Dataset entries:
======

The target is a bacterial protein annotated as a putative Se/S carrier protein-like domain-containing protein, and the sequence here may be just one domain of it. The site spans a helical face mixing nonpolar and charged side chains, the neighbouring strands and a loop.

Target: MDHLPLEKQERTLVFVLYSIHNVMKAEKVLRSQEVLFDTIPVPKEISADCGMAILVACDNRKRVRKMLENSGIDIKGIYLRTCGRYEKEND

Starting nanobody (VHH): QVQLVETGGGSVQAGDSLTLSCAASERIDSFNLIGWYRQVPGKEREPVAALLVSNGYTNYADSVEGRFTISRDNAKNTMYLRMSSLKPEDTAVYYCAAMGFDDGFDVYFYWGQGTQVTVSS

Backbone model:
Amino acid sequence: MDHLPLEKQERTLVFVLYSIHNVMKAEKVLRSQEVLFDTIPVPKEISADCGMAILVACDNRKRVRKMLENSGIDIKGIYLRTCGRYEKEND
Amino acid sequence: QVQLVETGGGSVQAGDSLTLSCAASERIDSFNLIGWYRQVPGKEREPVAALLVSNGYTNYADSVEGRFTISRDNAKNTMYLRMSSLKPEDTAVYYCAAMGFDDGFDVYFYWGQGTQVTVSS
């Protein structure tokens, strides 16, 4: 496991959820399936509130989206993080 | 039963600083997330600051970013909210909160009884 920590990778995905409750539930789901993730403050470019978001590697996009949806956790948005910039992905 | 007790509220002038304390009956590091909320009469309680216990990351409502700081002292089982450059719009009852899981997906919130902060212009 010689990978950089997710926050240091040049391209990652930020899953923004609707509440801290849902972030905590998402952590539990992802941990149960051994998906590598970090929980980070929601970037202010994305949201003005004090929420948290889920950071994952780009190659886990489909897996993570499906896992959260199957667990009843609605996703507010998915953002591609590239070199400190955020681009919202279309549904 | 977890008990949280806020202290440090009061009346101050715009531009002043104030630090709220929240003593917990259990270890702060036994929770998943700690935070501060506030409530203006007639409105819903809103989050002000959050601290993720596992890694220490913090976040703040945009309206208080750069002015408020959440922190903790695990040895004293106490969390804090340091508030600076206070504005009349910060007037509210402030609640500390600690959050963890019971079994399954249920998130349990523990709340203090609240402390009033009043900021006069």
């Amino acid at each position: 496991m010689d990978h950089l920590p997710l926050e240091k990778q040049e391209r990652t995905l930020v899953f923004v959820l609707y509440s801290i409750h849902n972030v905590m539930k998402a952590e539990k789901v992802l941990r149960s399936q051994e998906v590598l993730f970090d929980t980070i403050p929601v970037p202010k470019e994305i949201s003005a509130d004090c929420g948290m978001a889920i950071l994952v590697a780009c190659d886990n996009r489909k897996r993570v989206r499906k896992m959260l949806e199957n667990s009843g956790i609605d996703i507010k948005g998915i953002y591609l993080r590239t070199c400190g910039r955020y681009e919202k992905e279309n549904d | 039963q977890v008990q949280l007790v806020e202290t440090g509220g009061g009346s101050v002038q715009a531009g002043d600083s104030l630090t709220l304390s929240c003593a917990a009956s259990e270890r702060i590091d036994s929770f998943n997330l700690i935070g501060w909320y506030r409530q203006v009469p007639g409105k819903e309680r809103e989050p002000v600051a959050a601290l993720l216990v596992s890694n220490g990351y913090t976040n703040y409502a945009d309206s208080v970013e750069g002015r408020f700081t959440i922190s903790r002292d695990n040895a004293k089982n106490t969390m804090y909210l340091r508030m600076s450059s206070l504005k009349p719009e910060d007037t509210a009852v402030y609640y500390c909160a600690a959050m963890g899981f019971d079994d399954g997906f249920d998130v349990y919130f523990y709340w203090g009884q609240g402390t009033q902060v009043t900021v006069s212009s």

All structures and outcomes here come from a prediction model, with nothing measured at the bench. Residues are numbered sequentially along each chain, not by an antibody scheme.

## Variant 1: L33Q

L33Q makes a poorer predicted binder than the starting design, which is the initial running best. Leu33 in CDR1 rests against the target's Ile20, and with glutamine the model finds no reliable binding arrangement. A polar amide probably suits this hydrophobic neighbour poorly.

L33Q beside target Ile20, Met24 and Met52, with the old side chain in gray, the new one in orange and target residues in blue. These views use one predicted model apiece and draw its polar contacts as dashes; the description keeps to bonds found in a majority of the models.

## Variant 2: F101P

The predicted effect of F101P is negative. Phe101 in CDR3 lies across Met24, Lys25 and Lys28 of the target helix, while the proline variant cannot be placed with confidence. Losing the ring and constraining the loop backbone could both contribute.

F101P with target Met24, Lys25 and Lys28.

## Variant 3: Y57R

======

▸ TASK STATEMENT
Please return all lines from the records that hold the word "model".

▸ ANSWER
Backbone model:
All structures and outcomes here come from a prediction model, with nothing measured at the bench. Residues are numbered sequentially along each chain, not by an antibody scheme.
L33Q makes a poorer predicted binder than the starting design, which is the initial running best. Leu33 in CDR1 rests against the target's Ile20, and with glutamine the model finds no reliable binding arrangement. A polar amide probably suits this hydrophobic neighbour poorly.
L33Q beside target Ile20, Met24 and Met52, with the old side chain in gray, the new one in orange and target residues in blue. These views use one predicted model apiece and draw its polar contacts as dashes; the description keeps to bonds found in a majority of the models.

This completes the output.